- Opening Delimiter -
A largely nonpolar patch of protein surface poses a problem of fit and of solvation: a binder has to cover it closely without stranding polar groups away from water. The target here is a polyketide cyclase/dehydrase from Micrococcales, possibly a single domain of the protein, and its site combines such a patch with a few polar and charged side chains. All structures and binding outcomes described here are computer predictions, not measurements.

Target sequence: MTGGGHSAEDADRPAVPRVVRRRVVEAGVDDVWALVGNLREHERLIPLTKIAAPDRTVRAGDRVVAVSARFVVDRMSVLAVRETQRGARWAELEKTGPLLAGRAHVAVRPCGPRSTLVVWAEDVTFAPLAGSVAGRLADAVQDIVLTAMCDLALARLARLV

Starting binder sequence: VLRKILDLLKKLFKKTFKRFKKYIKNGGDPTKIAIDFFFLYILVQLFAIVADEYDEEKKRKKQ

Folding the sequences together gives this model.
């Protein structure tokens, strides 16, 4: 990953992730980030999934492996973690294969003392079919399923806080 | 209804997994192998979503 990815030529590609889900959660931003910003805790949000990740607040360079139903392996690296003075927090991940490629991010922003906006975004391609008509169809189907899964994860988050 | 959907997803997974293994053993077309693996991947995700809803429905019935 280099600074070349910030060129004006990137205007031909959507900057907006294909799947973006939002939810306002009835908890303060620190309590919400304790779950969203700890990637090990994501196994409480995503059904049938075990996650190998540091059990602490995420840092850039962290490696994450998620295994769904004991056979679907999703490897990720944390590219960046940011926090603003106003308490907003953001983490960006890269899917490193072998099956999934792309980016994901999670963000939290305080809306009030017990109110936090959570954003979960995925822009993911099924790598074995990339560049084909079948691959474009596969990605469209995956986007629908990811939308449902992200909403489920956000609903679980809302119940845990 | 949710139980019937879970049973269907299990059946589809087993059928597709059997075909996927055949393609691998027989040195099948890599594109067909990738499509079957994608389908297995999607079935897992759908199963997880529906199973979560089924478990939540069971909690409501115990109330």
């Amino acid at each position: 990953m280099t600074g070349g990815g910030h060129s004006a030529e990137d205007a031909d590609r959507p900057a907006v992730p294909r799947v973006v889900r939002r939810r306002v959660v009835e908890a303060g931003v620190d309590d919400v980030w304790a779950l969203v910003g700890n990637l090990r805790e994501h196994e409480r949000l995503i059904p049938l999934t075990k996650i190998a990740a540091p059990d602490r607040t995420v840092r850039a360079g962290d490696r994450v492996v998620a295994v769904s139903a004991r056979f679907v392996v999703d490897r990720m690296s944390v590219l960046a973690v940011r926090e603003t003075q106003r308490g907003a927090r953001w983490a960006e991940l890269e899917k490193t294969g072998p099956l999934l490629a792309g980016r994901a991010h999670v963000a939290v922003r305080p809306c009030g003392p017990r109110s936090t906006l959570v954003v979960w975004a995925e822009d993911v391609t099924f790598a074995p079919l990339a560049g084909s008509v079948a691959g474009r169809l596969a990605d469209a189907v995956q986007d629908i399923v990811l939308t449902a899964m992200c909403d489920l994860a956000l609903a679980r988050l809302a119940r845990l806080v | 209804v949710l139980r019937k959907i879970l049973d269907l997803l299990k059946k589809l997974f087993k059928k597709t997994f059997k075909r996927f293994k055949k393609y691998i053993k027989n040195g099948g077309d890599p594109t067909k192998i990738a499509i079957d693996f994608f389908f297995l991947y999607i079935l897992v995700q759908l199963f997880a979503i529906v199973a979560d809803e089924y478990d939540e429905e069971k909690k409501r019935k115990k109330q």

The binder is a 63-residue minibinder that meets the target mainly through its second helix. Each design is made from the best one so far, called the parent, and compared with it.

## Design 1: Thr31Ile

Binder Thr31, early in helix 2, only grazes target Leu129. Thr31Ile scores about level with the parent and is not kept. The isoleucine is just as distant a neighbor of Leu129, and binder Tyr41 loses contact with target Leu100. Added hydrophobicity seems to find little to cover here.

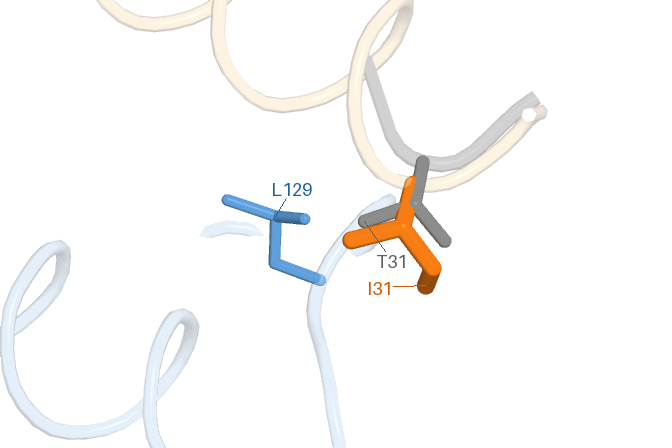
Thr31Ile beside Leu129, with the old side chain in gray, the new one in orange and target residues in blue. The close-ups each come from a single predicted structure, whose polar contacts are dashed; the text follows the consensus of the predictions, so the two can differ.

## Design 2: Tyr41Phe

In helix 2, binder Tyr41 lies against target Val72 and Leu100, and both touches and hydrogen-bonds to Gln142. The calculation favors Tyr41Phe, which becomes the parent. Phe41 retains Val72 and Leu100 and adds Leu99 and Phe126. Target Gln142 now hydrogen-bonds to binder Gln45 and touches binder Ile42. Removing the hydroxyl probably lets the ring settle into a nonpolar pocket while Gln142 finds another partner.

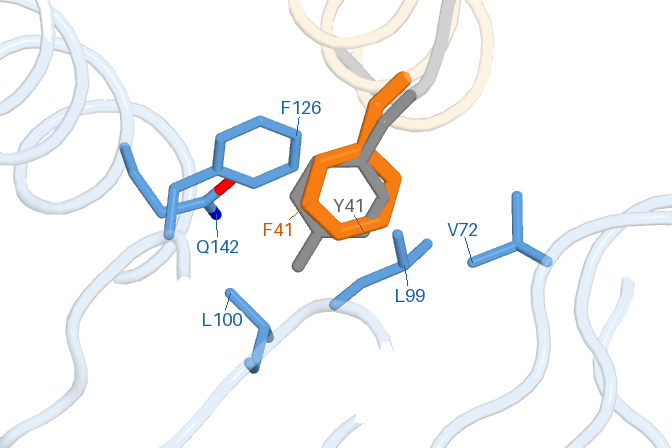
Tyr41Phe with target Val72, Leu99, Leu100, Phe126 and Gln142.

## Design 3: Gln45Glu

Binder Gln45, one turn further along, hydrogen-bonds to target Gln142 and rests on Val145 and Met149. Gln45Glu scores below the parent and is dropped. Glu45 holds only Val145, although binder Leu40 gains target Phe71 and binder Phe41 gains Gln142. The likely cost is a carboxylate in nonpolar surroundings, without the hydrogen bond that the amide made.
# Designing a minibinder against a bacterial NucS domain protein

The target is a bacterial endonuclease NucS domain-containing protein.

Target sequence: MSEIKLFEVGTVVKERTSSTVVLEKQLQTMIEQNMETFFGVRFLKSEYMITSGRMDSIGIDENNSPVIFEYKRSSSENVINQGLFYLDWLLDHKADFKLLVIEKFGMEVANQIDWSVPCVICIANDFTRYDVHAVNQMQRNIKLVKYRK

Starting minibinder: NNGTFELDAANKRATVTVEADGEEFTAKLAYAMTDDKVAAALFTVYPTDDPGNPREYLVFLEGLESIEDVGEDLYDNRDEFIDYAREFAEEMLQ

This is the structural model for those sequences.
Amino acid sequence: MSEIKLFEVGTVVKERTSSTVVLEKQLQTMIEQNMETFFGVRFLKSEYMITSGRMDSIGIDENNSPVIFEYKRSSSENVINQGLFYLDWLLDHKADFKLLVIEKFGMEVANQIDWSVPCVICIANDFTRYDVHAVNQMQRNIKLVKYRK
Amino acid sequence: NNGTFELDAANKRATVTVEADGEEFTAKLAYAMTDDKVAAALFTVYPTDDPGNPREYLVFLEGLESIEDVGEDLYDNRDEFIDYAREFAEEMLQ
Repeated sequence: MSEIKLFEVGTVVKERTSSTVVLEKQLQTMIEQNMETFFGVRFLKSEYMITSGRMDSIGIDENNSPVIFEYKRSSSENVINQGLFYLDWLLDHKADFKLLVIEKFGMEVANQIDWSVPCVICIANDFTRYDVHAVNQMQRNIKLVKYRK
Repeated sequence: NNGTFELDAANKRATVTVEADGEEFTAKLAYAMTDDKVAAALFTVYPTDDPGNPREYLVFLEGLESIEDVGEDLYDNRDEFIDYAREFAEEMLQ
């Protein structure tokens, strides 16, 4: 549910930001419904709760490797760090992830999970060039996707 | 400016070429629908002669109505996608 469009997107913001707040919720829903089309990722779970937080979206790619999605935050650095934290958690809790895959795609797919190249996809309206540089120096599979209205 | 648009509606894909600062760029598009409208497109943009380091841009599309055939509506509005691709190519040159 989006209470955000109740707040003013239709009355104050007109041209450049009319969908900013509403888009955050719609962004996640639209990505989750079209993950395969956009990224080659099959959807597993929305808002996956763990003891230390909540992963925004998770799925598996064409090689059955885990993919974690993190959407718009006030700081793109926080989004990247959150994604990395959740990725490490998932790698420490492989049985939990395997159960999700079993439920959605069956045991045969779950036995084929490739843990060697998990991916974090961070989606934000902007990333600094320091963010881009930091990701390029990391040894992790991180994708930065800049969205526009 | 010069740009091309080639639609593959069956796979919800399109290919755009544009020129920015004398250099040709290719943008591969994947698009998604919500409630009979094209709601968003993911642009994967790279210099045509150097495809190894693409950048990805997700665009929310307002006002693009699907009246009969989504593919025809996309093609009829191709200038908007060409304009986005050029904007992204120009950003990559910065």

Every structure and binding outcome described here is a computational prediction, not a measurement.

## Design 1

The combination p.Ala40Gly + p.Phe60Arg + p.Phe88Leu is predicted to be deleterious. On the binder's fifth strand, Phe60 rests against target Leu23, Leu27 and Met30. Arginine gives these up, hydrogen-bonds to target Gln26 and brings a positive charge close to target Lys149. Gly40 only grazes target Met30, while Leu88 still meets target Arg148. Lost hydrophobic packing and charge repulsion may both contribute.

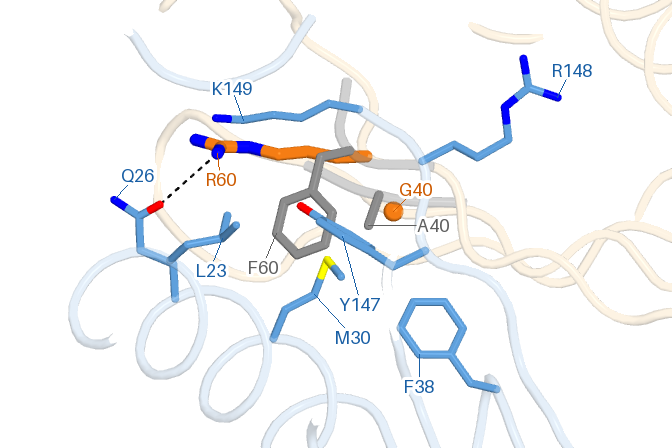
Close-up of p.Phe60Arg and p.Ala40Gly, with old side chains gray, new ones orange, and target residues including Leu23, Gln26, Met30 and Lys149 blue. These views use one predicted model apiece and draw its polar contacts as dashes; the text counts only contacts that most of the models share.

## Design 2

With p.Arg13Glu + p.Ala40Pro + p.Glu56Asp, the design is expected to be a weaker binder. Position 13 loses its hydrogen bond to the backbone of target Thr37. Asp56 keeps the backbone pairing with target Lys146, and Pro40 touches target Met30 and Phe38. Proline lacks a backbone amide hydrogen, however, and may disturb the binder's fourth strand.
- Closing Delimiter -
Go through the material and select each line with the string "bacterial" in it.

# Designing a minibinder against a bacterial NucS domain protein
The target is a bacterial endonuclease NucS domain-containing protein.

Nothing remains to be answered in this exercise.